El exministro admitió haber recibido transferencias, pero subrayó que no hay irregularidades en ello. “Efectivamente, Sergio me hizo transferencias, pero no son pagos. Yo no he cometido delitos”, enfatizó. Además, recordó que, tras su destitución, fue preguntado por el Senado si sentía vergüenza, a lo que respondió: “Vergüenza no me da; me da pena por mis hijos. Hasta el momento ni siquiera he sido llamado a declarar ante la Fiscalía”.

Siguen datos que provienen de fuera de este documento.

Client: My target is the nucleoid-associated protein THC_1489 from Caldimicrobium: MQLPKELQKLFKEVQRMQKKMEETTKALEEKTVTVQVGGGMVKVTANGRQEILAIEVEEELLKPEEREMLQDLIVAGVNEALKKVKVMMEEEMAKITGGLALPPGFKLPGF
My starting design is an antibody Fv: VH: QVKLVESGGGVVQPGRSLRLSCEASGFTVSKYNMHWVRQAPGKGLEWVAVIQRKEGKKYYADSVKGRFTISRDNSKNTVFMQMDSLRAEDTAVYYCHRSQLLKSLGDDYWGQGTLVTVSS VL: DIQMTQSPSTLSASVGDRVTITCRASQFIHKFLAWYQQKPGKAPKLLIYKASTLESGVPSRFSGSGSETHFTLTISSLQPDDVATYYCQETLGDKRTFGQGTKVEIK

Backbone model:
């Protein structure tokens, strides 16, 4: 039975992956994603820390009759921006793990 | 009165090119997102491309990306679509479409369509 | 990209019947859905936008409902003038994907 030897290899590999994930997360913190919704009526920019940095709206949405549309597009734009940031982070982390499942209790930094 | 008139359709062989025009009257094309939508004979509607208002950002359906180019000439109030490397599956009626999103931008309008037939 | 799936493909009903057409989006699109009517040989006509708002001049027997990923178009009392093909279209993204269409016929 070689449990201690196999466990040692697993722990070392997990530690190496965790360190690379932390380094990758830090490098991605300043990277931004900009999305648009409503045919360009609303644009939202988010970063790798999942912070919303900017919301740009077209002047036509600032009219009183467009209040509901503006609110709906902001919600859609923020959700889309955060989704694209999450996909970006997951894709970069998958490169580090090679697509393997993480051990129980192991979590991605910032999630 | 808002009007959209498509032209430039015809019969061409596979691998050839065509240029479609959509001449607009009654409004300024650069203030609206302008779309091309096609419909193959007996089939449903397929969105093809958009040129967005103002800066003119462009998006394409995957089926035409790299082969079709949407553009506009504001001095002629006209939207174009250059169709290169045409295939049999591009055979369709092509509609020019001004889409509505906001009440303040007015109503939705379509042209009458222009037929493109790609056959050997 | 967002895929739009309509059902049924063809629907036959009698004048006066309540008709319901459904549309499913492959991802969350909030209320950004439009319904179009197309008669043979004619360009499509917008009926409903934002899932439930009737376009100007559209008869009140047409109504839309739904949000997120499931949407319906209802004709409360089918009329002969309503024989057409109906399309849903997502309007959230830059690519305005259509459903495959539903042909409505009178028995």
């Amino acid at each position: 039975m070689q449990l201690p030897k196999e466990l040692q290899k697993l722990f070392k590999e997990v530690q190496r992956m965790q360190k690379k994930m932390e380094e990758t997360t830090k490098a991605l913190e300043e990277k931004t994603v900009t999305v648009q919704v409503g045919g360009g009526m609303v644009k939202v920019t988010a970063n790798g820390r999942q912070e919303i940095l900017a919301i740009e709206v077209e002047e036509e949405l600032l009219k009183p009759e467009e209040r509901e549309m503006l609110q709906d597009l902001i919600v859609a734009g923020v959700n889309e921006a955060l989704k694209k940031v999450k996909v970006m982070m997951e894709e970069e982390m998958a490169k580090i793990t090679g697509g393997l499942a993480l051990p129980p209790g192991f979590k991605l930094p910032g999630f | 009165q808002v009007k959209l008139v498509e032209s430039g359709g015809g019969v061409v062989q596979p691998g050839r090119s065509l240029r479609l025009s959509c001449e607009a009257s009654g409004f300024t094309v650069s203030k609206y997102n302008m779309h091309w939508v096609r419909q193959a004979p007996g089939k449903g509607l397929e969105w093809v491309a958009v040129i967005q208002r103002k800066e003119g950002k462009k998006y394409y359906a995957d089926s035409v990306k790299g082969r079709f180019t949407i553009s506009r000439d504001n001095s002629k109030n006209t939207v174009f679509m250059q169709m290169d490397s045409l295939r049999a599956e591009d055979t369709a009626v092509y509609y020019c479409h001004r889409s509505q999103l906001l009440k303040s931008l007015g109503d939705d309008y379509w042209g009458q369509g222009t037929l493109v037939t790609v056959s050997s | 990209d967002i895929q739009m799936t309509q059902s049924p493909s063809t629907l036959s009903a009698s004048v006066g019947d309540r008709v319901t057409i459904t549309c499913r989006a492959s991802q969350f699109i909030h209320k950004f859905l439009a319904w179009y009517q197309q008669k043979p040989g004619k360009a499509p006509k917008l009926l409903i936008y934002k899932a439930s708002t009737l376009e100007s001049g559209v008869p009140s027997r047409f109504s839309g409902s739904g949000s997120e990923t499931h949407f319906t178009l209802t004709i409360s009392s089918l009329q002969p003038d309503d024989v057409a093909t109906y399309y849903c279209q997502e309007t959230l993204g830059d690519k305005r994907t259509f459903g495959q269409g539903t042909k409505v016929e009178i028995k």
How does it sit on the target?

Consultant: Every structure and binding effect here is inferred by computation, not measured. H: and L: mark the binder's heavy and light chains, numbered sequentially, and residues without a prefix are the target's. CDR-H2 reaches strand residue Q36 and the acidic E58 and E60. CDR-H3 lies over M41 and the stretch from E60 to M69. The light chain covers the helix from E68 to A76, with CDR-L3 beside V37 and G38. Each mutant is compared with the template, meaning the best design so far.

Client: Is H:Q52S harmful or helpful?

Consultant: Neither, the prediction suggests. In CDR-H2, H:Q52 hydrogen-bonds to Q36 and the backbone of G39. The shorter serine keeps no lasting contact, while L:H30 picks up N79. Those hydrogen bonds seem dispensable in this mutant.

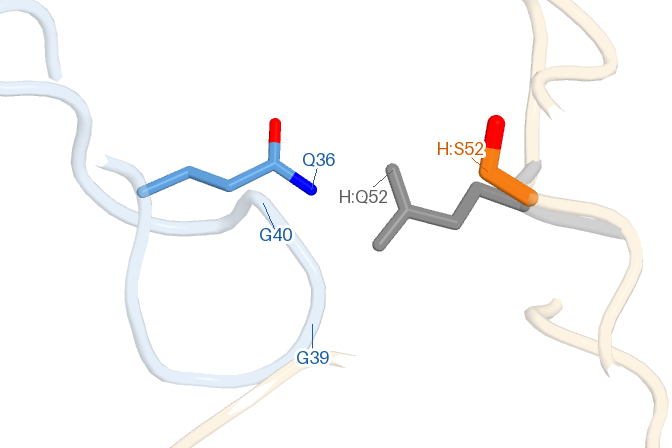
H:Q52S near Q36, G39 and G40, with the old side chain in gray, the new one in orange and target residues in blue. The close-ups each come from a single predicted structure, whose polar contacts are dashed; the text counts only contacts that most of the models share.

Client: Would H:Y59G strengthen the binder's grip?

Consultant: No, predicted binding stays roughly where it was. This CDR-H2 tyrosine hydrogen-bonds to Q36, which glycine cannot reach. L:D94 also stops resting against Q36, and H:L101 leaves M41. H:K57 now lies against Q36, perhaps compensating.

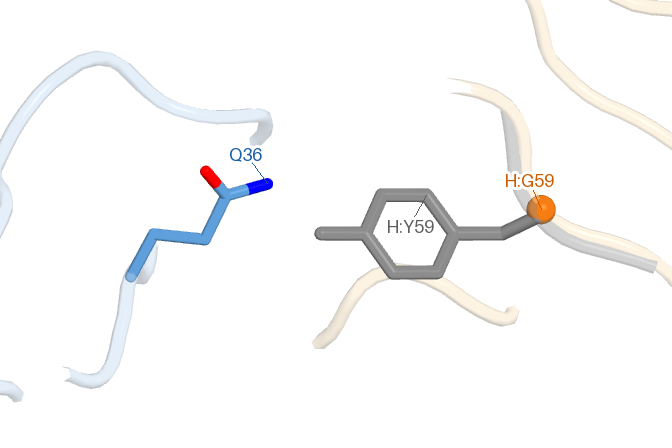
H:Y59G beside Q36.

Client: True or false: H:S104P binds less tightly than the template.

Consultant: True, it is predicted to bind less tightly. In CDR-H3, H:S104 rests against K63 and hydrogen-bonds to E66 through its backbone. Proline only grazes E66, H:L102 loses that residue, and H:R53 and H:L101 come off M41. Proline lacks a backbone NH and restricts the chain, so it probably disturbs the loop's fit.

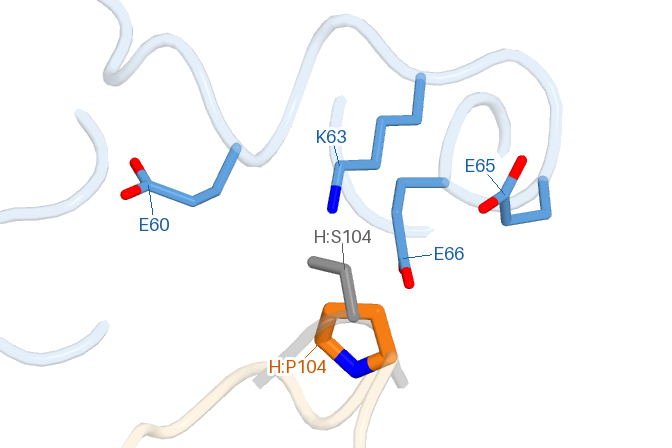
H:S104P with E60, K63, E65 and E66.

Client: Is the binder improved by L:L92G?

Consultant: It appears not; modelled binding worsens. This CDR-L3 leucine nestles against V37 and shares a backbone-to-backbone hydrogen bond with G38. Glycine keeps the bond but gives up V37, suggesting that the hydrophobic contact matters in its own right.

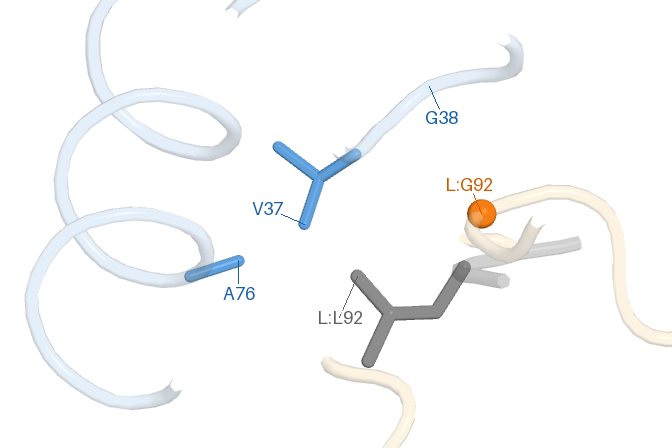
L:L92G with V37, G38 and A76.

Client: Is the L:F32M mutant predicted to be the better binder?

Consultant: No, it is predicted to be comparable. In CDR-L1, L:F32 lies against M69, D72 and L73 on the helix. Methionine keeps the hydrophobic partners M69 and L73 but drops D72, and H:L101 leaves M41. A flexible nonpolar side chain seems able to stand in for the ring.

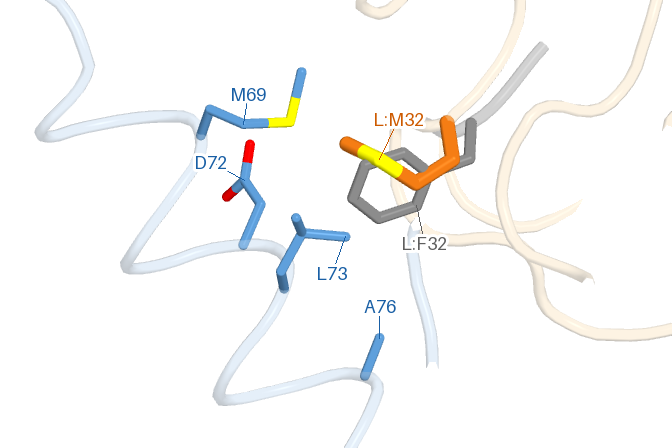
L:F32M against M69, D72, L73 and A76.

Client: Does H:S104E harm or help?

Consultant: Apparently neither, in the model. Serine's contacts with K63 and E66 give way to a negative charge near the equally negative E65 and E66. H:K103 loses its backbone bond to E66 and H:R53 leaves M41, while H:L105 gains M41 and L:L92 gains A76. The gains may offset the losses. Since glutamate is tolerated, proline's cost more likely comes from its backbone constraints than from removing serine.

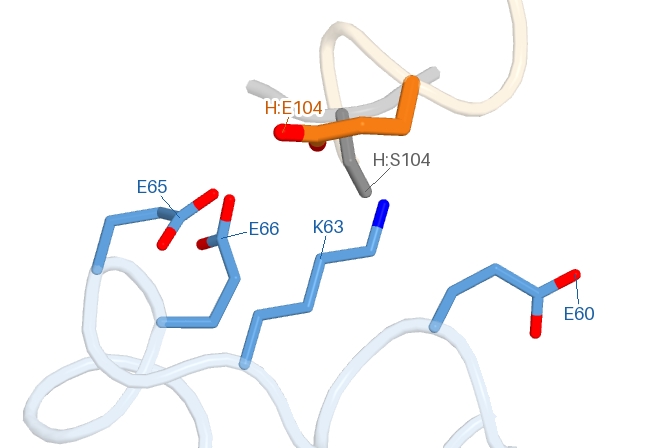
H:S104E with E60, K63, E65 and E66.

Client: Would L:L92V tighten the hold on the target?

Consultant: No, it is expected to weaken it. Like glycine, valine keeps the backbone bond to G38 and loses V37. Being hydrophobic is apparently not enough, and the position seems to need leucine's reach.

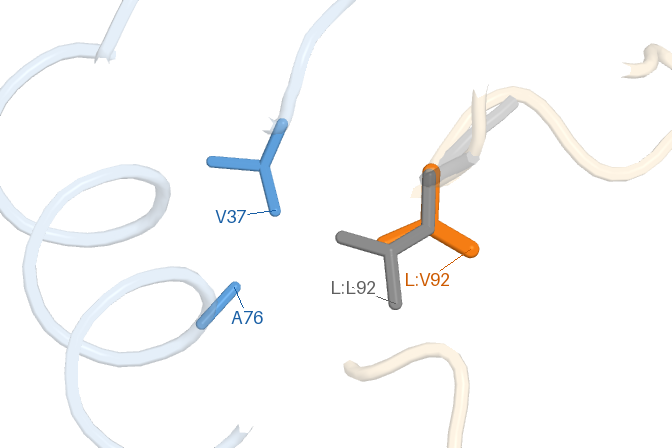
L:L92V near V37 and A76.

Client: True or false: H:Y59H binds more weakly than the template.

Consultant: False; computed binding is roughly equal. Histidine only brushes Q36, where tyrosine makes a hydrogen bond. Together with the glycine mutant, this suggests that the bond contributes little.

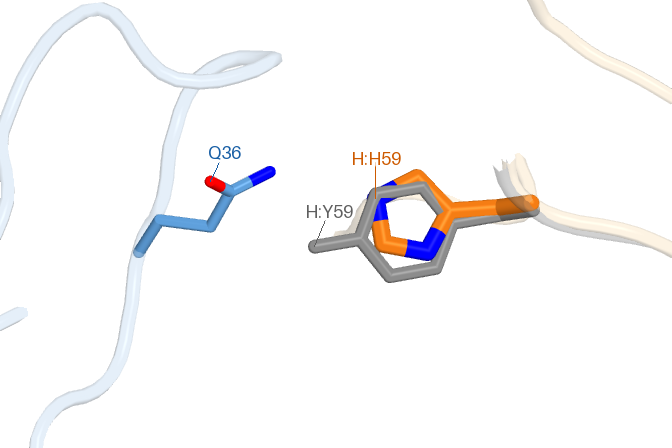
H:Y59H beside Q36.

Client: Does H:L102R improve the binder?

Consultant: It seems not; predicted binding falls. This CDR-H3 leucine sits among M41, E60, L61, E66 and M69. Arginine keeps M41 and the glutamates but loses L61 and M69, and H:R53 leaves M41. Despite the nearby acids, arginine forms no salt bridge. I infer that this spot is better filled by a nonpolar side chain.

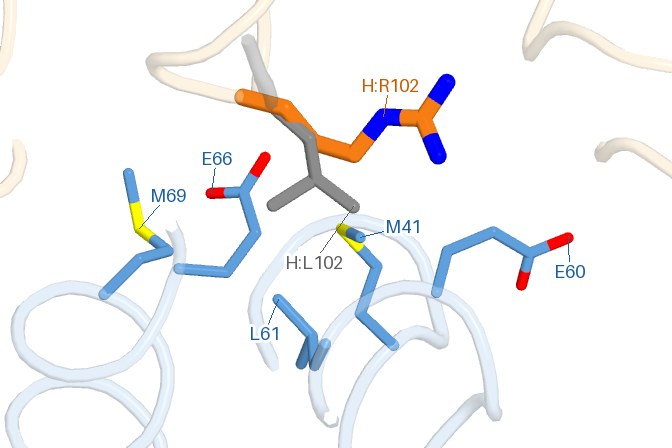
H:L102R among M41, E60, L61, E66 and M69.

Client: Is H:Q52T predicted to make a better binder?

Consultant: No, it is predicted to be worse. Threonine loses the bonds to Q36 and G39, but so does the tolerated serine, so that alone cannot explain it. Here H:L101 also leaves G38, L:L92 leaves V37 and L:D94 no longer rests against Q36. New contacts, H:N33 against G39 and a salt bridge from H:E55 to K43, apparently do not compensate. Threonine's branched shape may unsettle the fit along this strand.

Ulloa calificó su salida del Poder Judicial como injusta y anunció su intención de recurrir a la Corte Interamericana de Derechos Humanos. En cuanto a las presiones en los procesos de nombramiento, negó haber recibido solicitudes de Yaber para influir en ternas judiciales, aunque reconoció un problema estructural en el sistema. “Nadie en el Poder Judicial llega donde está si no ha sido con ayuda externa, mientras el sistema de nombramientos no sea cambiado, siempre va a ser así”, afirmó, citando a la ministra María Teresa Letelier.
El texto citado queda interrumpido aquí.